**EXERCISE PROMPT:** Every line below from the one with "Y97K with target E47, I48, K58 and V63." through the one with "V53P beside target V46 and G50." should be retyped exactly, both ends included; no other lines and no pictures.

(Items from a dataset)
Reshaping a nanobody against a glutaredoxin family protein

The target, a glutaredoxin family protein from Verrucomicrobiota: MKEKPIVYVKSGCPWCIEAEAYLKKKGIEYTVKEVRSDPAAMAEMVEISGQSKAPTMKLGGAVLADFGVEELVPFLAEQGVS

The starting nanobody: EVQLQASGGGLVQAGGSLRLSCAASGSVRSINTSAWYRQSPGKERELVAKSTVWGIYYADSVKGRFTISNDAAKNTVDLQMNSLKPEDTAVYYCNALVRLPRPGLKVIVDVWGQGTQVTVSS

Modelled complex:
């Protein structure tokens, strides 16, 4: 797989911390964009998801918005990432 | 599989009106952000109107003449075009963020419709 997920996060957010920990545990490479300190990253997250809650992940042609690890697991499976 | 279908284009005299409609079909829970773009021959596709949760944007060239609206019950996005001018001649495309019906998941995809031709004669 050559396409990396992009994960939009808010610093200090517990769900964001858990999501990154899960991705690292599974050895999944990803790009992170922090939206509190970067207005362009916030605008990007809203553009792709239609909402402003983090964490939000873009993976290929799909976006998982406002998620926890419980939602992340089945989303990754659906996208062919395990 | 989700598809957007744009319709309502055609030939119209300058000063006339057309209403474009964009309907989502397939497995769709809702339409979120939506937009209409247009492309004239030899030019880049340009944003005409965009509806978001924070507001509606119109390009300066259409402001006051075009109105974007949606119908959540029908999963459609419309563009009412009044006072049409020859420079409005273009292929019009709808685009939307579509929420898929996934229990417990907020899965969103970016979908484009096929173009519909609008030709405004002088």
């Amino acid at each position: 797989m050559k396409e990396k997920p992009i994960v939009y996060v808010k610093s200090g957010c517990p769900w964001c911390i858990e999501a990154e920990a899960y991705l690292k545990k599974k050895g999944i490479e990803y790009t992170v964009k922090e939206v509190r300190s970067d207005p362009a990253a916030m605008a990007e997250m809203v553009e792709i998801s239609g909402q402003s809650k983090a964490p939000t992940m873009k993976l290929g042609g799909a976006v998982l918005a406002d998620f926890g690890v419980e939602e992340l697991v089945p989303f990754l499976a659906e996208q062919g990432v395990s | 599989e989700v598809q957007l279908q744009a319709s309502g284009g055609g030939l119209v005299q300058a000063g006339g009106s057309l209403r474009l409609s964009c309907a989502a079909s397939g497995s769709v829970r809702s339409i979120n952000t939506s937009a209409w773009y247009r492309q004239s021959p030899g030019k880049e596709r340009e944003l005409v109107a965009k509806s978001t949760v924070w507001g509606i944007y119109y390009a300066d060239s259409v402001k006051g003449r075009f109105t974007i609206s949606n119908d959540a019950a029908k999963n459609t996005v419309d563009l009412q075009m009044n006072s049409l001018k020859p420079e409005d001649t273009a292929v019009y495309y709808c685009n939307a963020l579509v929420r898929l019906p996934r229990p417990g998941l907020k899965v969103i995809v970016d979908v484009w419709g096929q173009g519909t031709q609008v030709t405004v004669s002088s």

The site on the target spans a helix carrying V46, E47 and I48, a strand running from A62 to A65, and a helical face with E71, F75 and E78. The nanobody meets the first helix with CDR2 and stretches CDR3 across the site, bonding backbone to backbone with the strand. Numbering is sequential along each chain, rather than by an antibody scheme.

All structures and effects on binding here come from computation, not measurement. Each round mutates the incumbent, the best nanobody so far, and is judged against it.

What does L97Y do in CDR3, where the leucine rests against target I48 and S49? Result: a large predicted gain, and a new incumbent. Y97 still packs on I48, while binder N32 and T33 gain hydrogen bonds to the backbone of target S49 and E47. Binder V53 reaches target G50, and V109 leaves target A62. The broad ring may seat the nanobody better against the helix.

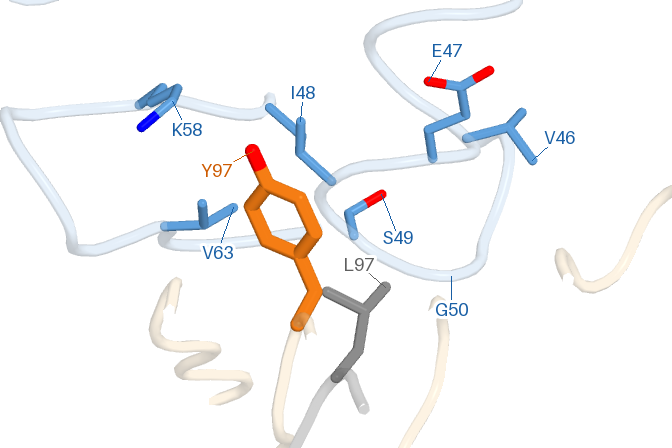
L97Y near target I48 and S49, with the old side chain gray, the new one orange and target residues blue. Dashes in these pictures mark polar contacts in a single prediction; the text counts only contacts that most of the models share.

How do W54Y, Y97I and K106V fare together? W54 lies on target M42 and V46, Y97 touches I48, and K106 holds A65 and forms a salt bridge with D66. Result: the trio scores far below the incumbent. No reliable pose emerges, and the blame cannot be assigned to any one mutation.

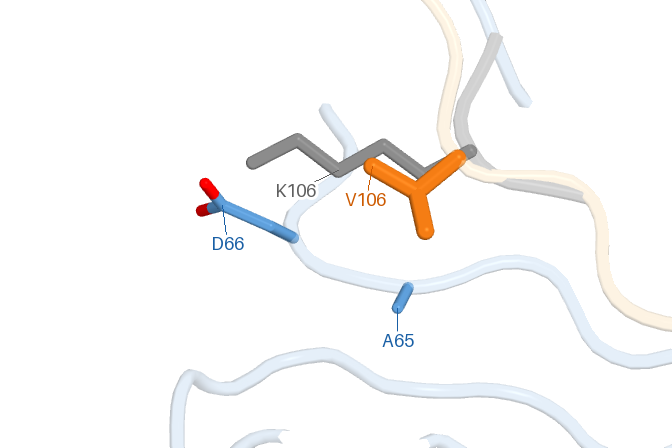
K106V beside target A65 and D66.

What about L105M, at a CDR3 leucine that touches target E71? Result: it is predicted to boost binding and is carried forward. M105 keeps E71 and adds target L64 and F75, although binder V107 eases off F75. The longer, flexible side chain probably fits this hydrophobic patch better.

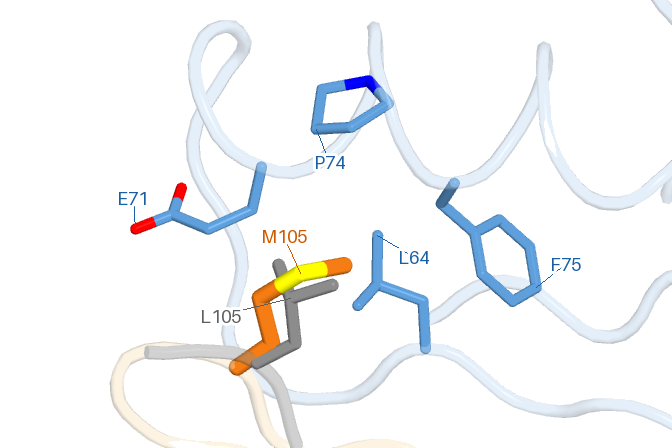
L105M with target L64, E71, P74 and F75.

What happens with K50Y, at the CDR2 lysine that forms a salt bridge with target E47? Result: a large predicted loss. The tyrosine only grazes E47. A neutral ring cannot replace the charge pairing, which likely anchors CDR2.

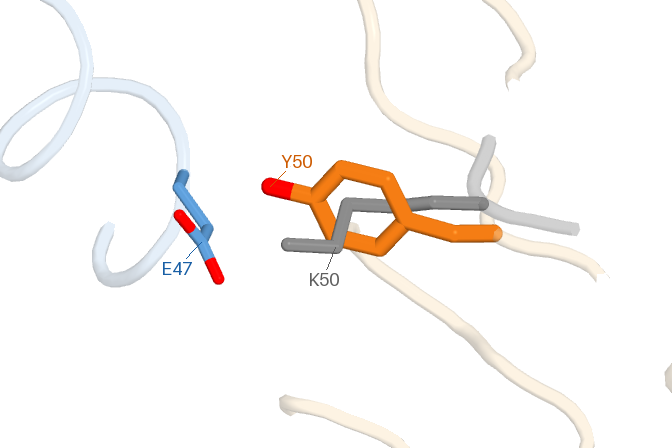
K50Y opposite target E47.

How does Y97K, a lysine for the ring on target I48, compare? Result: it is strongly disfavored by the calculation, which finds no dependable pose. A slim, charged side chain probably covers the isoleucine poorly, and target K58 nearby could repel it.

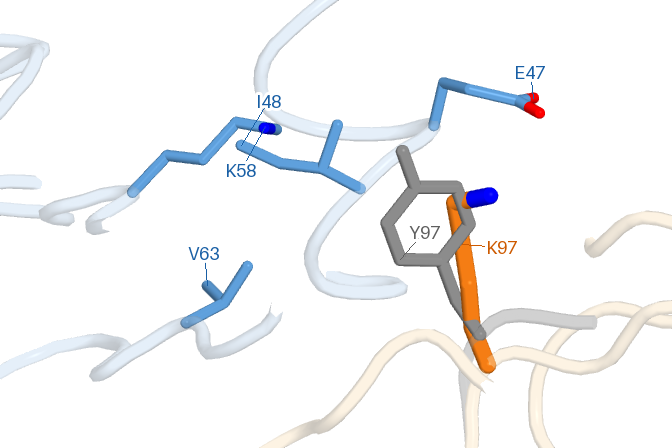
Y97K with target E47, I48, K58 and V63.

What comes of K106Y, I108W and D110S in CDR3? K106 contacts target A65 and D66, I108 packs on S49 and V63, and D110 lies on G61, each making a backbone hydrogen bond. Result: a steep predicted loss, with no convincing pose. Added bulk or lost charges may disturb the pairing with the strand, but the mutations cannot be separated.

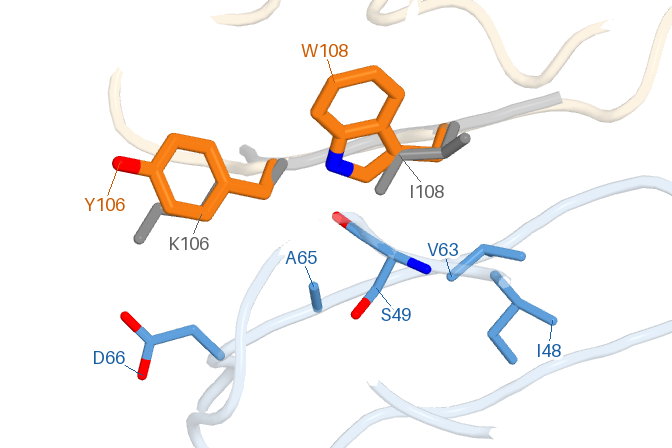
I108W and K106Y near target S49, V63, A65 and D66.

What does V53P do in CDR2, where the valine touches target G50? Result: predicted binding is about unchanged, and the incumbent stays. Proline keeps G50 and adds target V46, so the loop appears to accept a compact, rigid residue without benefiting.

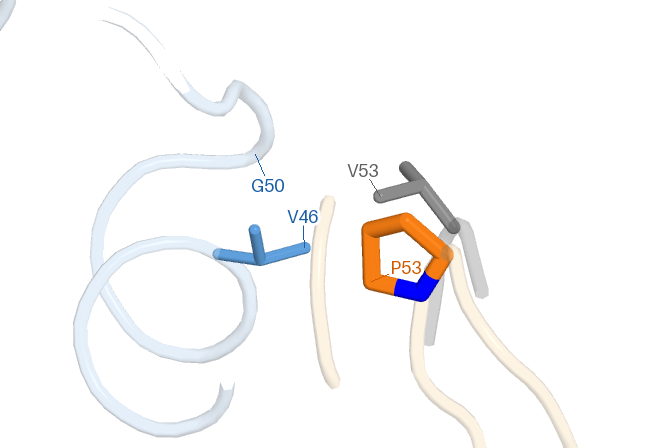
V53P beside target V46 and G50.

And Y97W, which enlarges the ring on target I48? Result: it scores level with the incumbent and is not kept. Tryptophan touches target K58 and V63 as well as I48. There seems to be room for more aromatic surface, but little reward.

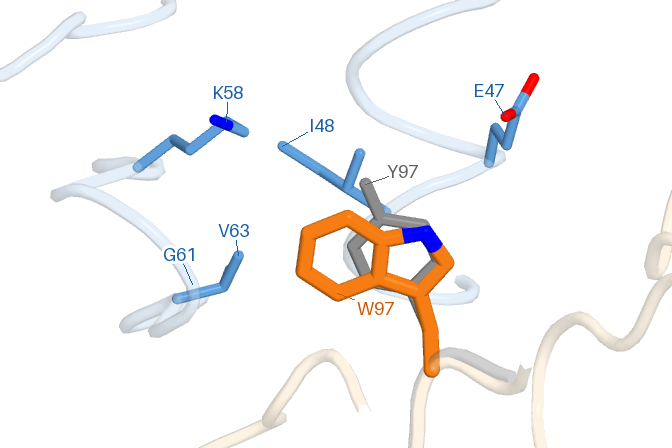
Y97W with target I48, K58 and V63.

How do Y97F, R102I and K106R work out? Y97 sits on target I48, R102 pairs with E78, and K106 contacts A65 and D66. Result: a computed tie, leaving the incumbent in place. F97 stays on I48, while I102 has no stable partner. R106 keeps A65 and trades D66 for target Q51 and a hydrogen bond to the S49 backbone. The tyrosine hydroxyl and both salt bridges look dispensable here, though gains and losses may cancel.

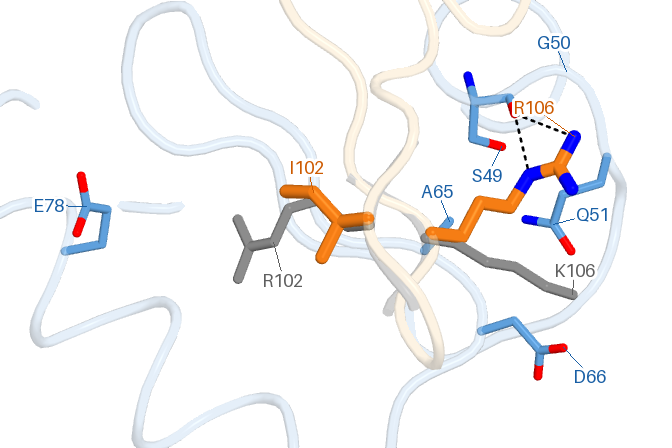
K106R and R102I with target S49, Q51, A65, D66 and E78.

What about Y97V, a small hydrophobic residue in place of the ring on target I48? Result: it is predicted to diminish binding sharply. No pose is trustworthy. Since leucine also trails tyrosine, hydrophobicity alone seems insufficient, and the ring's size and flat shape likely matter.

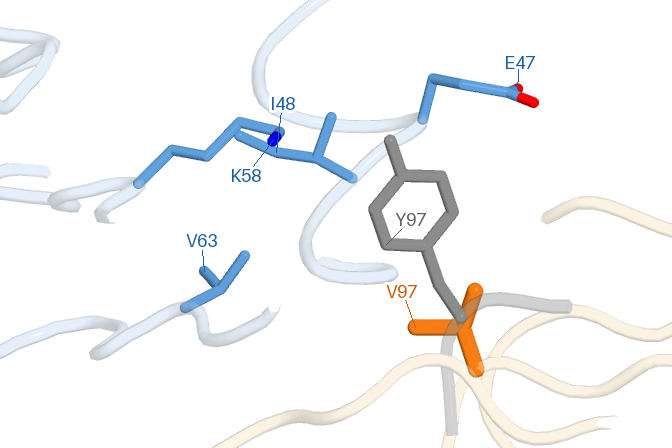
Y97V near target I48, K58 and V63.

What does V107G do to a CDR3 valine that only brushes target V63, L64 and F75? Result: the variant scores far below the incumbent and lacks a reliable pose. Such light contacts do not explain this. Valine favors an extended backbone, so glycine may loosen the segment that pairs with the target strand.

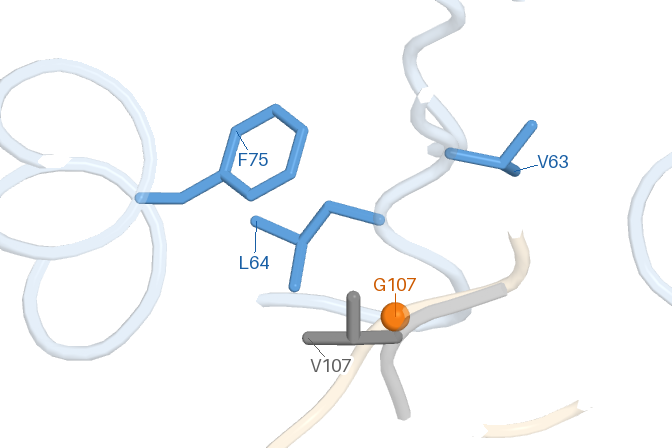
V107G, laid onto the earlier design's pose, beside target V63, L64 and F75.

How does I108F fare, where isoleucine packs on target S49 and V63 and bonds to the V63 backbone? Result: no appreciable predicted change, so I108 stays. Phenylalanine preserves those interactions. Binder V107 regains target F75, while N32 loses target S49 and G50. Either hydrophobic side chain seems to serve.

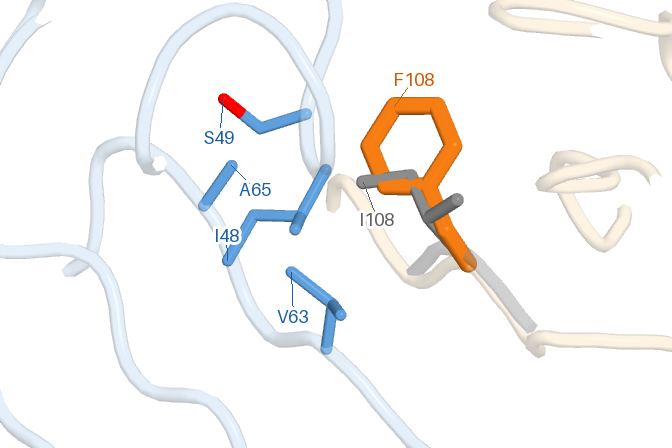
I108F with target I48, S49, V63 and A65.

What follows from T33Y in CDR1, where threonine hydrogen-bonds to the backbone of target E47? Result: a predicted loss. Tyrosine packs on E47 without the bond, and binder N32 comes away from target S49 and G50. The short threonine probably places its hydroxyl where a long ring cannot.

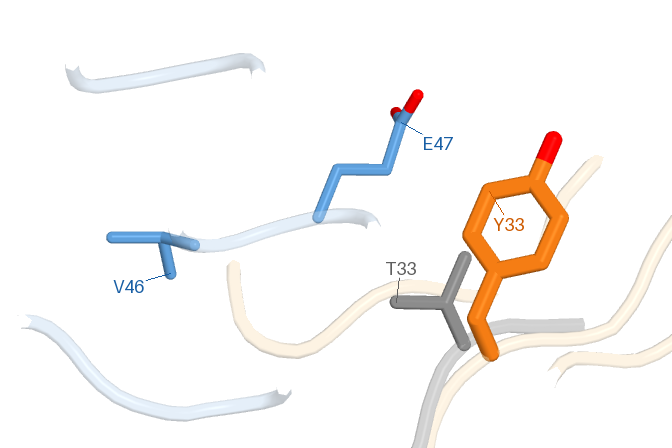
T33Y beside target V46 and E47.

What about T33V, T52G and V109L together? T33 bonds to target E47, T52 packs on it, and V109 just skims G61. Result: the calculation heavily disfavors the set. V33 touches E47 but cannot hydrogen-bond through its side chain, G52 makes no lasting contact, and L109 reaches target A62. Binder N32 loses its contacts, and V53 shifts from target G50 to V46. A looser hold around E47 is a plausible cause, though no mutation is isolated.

**RESPONSE:**
Y97K with target E47, I48, K58 and V63.

What comes of K106Y, I108W and D110S in CDR3? K106 contacts target A65 and D66, I108 packs on S49 and V63, and D110 lies on G61, each making a backbone hydrogen bond. Result: a steep predicted loss, with no convincing pose. Added bulk or lost charges may disturb the pairing with the strand, but the mutations cannot be separated.

I108W and K106Y near target S49, V63, A65 and D66.

What does V53P do in CDR2, where the valine touches target G50? Result: predicted binding is about unchanged, and the incumbent stays. Proline keeps G50 and adds target V46, so the loop appears to accept a compact, rigid residue without benefiting.

V53P beside target V46 and G50.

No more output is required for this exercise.